Figure 8.

Direct interaction with and activation of the GmCaM4 promoter by the GmZF-HD1 protein. (A) Gel mobility super-shift assay using an anti-GmZF-HD1 antibody. Various concentrations of polyclonal antibodies raised against the GST::GmZF-HD1 protein were incubated with the protein–DNA complex formed with the ³²P-labeled 30-nt fragment of GmCaM-4 promoter and nuclear extracts from pathogen-treated soybean suspension culture cells. Lane 1 contains preimmune serum, lane 2 contains 1 μg affinity-purified GmZF-HD1 antibody, and lane 3 contains nuclear extracts alone.

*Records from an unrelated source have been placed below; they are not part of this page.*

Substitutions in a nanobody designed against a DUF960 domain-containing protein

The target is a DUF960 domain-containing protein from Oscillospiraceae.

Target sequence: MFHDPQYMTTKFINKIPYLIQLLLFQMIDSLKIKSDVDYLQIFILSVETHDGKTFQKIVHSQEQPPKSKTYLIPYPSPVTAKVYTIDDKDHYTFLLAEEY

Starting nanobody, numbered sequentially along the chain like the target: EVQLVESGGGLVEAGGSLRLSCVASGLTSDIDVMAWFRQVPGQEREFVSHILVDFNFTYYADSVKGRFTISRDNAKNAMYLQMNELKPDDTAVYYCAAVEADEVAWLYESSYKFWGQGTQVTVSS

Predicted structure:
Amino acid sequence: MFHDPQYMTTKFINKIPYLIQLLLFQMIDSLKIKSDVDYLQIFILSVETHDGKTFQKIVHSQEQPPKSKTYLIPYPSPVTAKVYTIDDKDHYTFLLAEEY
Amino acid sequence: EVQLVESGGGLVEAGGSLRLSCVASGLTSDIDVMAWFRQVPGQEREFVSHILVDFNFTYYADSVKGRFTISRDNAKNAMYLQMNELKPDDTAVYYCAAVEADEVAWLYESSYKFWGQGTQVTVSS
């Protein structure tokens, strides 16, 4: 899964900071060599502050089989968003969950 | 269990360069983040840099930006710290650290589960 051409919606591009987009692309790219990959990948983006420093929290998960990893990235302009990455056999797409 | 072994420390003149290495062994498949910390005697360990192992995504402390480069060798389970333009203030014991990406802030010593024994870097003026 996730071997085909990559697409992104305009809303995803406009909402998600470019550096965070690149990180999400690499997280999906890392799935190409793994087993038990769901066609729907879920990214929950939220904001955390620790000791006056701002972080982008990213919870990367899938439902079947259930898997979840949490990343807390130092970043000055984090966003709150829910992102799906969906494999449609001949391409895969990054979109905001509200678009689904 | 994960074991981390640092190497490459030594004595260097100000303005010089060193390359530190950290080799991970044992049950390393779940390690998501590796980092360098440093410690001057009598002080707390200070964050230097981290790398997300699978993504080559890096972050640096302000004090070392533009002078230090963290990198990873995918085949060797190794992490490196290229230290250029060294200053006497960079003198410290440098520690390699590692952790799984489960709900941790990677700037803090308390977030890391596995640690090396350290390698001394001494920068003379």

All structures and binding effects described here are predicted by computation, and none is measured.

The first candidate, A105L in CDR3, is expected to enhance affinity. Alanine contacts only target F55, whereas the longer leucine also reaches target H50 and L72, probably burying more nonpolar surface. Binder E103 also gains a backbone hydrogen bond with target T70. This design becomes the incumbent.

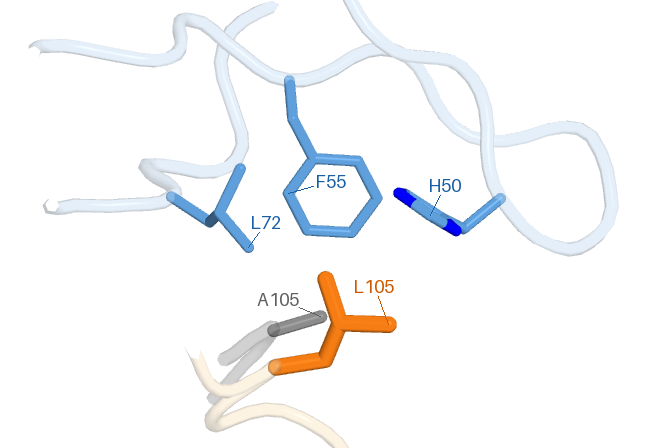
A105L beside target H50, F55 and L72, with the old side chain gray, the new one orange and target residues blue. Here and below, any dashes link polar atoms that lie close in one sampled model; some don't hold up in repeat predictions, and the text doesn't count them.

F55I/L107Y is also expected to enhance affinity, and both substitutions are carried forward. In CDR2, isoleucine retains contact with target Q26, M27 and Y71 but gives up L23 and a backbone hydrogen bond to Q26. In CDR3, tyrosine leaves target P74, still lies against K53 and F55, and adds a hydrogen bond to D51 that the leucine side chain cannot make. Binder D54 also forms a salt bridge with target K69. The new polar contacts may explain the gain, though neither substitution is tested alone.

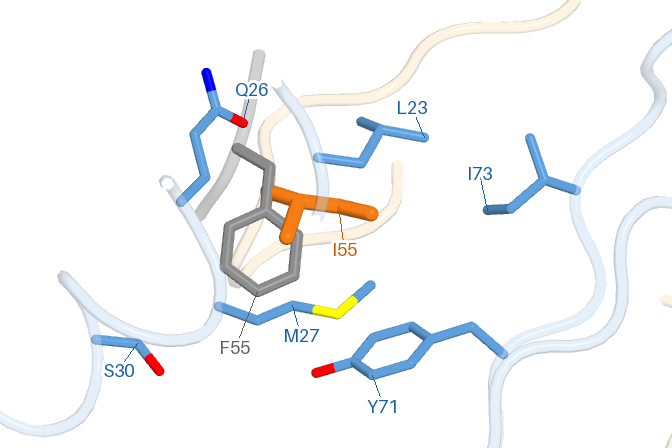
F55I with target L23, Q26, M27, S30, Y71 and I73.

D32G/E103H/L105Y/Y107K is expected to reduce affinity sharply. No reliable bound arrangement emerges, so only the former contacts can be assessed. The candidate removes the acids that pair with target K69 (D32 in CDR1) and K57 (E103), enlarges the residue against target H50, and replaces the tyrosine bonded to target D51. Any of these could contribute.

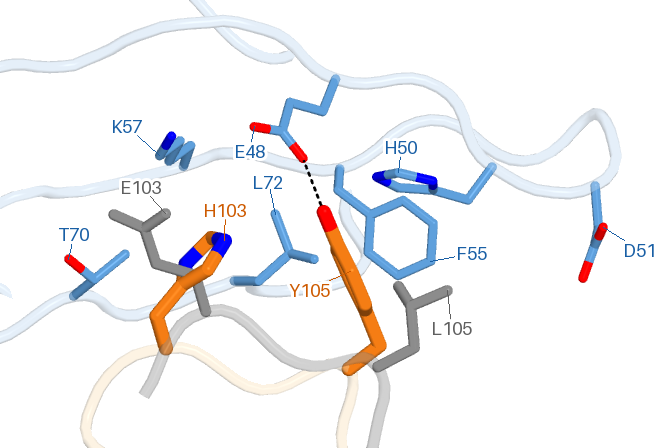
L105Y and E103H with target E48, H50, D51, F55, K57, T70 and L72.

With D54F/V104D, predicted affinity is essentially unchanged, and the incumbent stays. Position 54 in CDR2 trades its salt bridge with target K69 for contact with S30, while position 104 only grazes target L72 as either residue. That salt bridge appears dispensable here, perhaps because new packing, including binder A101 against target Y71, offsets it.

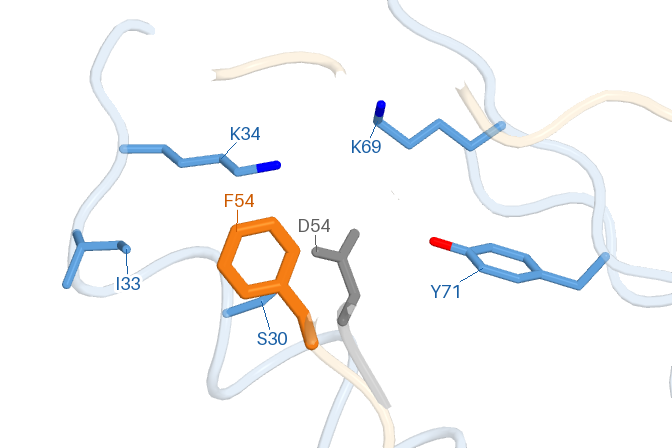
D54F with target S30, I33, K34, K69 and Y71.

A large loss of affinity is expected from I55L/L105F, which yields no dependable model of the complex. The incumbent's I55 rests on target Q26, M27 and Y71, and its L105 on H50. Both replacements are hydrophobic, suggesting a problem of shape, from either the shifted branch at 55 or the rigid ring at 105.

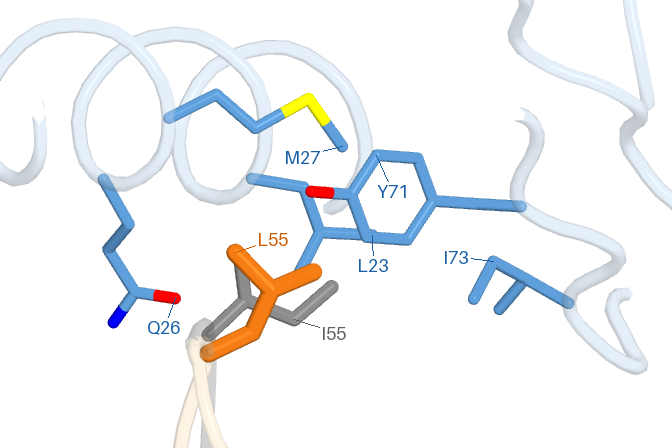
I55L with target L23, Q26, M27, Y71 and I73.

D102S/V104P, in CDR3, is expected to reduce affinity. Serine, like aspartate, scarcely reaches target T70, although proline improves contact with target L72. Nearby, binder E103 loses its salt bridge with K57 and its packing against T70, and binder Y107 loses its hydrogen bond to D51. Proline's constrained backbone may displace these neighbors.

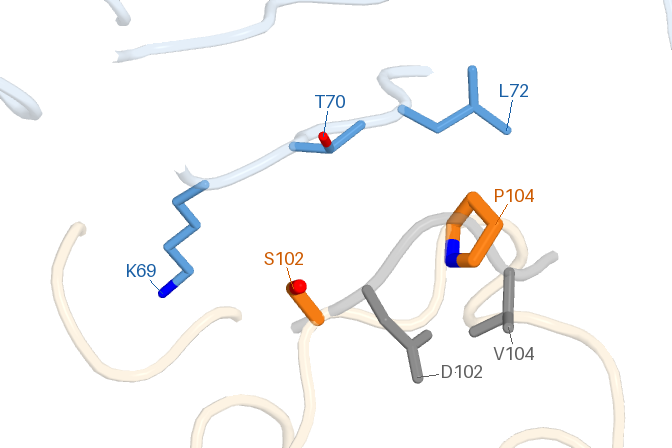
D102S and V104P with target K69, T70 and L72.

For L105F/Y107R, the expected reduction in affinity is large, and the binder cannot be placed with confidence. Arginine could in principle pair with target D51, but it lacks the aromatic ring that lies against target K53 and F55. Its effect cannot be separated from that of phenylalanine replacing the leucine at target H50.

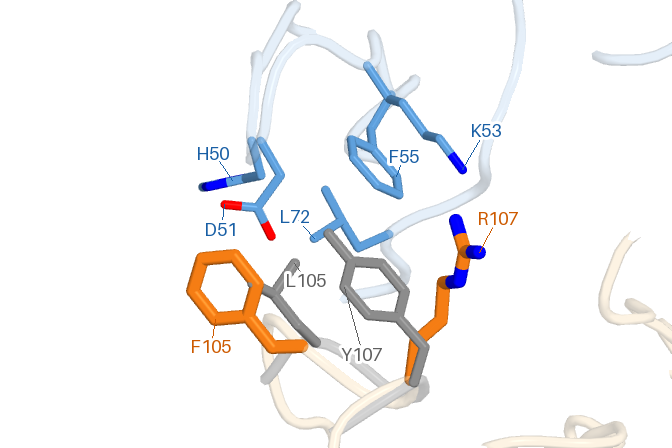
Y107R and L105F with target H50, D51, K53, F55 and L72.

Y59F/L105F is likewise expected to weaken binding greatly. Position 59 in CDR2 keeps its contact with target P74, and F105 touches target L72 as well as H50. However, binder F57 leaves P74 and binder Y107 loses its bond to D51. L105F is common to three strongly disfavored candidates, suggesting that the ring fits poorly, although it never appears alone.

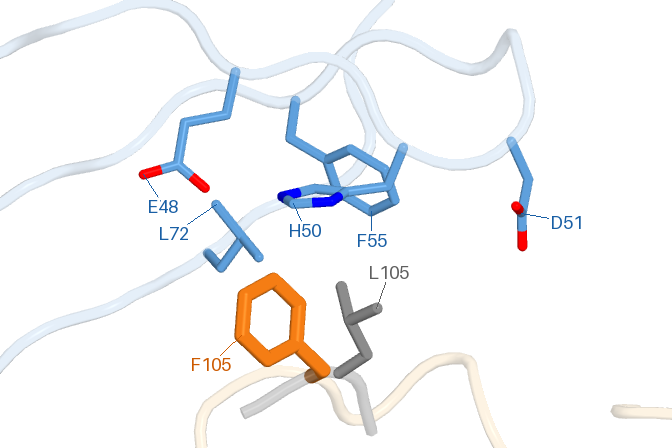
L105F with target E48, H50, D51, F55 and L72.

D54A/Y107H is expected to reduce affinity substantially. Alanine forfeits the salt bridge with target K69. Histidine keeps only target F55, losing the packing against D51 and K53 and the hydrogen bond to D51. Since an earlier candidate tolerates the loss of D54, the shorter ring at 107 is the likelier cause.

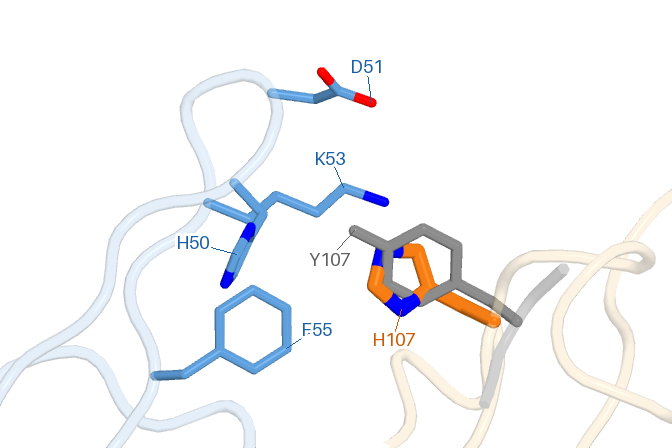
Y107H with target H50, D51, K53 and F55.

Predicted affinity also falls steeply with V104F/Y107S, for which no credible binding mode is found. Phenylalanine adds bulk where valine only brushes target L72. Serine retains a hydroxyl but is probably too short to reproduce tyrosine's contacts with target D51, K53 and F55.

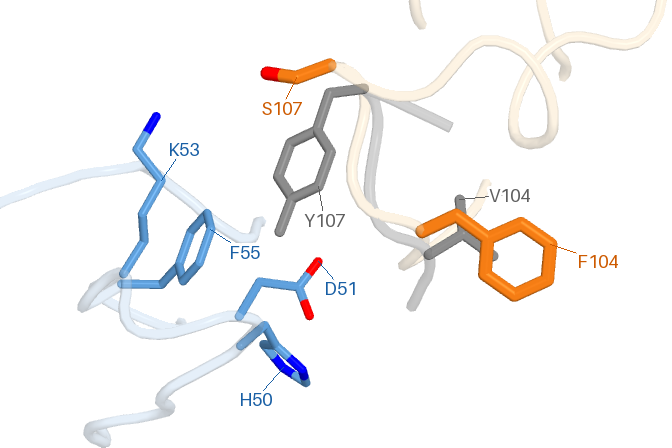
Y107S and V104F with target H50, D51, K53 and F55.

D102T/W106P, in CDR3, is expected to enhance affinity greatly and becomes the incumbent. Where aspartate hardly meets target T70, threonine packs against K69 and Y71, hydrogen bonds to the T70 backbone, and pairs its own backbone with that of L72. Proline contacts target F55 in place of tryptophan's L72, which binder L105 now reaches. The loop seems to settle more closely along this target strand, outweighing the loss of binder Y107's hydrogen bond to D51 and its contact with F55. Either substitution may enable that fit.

Nuclear extracts from pathogen-treated cells were preincubated with 0.1 μg (lane 4), 0.3 μg (lane 5), 0.5 μg (lane 6), 0.7 ug (lane 7) or 1 μg (lane 8) affinity-purified GmZF-HD1 antibody before adding the ³²P-labeled 30-nt fragment of GmCaM-4 promoter as a probe. Free (arrow) and protein-complexed (arrowhead) probes were separated on an 8% polyacrylamide gel and visualized by autoradiography. (B) Schematic representation of the effector and reporter constructs used in transient expression assays in Arabidopsis protoplasts. In the effector construct, GmZF-HD1 cDNA was inserted between the CaMV 35S promoter and a Nos terminator (Nos-T). In the reporter construct, four tandem repeats of the A2 region containing the 30-nt fragment of the GmCaM-4 promoter were subcloned upstream of a minimal TATA promoter-GUS construct. (C) Effect of the GmZF-HD1 protein on GmCaM-4 promoter activity in Arabidopsis protoplasts. The empty vector without GmZF-HD1 and the A2 region of the GmCaM-4 promoter were used as controls. For normalization of transformation efficiency, the CaMV 35S promoter-luciferase (LUC) plasmid was co-transfected in each experiment. The data are presented as mean ± SE of results from three independent samples. The numbers show the relative increase in expression compared to the value obtained with the vector control.